» **PROBLEM REQUIREMENTS**
Everything from the line holding "1. Judged against" to the last line of the material below must be retyped exactly, minus any pictures.

» **THE DATA**
———
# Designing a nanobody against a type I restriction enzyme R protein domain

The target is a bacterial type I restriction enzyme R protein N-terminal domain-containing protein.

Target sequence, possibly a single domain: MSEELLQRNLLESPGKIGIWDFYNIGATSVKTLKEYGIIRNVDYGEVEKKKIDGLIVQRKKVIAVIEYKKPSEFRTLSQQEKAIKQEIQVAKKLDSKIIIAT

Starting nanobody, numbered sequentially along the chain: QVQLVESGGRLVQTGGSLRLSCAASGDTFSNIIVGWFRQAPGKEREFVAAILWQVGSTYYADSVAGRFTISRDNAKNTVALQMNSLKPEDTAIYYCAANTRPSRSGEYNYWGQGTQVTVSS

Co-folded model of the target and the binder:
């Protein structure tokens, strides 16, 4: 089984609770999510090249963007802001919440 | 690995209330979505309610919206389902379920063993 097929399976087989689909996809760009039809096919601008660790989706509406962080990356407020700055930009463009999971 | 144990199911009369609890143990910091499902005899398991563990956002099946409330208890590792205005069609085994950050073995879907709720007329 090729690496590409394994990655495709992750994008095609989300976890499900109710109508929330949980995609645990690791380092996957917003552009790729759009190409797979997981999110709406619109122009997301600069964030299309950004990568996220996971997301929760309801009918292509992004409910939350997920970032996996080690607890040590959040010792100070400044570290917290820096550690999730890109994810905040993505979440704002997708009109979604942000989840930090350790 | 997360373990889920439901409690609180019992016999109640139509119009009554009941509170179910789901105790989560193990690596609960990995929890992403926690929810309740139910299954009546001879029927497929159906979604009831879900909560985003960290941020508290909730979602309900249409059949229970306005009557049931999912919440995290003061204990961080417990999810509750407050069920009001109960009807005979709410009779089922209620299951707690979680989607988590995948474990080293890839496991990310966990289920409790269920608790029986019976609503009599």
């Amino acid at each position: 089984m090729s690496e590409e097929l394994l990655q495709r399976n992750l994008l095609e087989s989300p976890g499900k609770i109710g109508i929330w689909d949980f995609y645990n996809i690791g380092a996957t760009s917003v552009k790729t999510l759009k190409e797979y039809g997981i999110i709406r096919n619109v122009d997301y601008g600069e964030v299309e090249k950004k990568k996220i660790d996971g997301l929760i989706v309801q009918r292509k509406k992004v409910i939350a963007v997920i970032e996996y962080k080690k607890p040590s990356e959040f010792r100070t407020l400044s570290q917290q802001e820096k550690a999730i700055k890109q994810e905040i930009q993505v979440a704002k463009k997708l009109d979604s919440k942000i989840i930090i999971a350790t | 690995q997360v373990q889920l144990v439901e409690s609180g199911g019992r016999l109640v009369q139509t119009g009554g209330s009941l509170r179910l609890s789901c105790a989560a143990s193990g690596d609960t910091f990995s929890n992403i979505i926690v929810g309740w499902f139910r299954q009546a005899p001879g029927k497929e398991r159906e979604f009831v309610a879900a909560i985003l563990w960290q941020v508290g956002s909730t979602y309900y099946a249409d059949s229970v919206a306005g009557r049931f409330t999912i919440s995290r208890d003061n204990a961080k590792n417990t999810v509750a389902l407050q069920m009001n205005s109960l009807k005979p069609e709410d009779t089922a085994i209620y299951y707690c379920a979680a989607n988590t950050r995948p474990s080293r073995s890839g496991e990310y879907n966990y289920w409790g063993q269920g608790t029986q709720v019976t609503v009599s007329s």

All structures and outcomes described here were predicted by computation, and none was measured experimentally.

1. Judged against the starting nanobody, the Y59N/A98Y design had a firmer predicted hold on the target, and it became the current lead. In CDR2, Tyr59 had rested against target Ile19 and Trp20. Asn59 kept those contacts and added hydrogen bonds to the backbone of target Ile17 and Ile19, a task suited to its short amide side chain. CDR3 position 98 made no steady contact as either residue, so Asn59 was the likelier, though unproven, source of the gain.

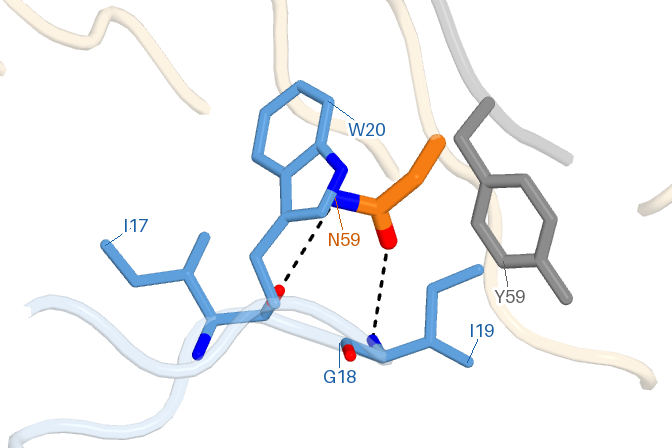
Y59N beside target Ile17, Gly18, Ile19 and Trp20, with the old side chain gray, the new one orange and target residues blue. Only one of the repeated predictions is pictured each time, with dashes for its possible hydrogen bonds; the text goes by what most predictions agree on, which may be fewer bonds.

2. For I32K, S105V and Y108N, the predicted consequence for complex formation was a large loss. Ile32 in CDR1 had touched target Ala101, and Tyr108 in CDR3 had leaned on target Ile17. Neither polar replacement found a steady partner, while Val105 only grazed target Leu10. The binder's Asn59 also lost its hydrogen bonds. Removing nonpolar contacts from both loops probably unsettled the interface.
———
» **ANSWER TO THIS TASK**
1. Judged against the starting nanobody, the Y59N/A98Y design had a firmer predicted hold on the target, and it became the current lead. In CDR2, Tyr59 had rested against target Ile19 and Trp20. Asn59 kept those contacts and added hydrogen bonds to the backbone of target Ile17 and Ile19, a task suited to its short amide side chain. CDR3 position 98 made no steady contact as either residue, so Asn59 was the likelier, though unproven, source of the gain.

Y59N beside target Ile17, Gly18, Ile19 and Trp20, with the old side chain gray, the new one orange and target residues blue. Only one of the repeated predictions is pictured each time, with dashes for its possible hydrogen bonds; the text goes by what most predictions agree on, which may be fewer bonds.

2. For I32K, S105V and Y108N, the predicted consequence for complex formation was a large loss. Ile32 in CDR1 had touched target Ala101, and Tyr108 in CDR3 had leaned on target Ile17. Neither polar replacement found a steady partner, while Val105 only grazed target Leu10. The binder's Asn59 also lost its hydrogen bonds. Removing nonpolar contacts from both loops probably unsettled the interface.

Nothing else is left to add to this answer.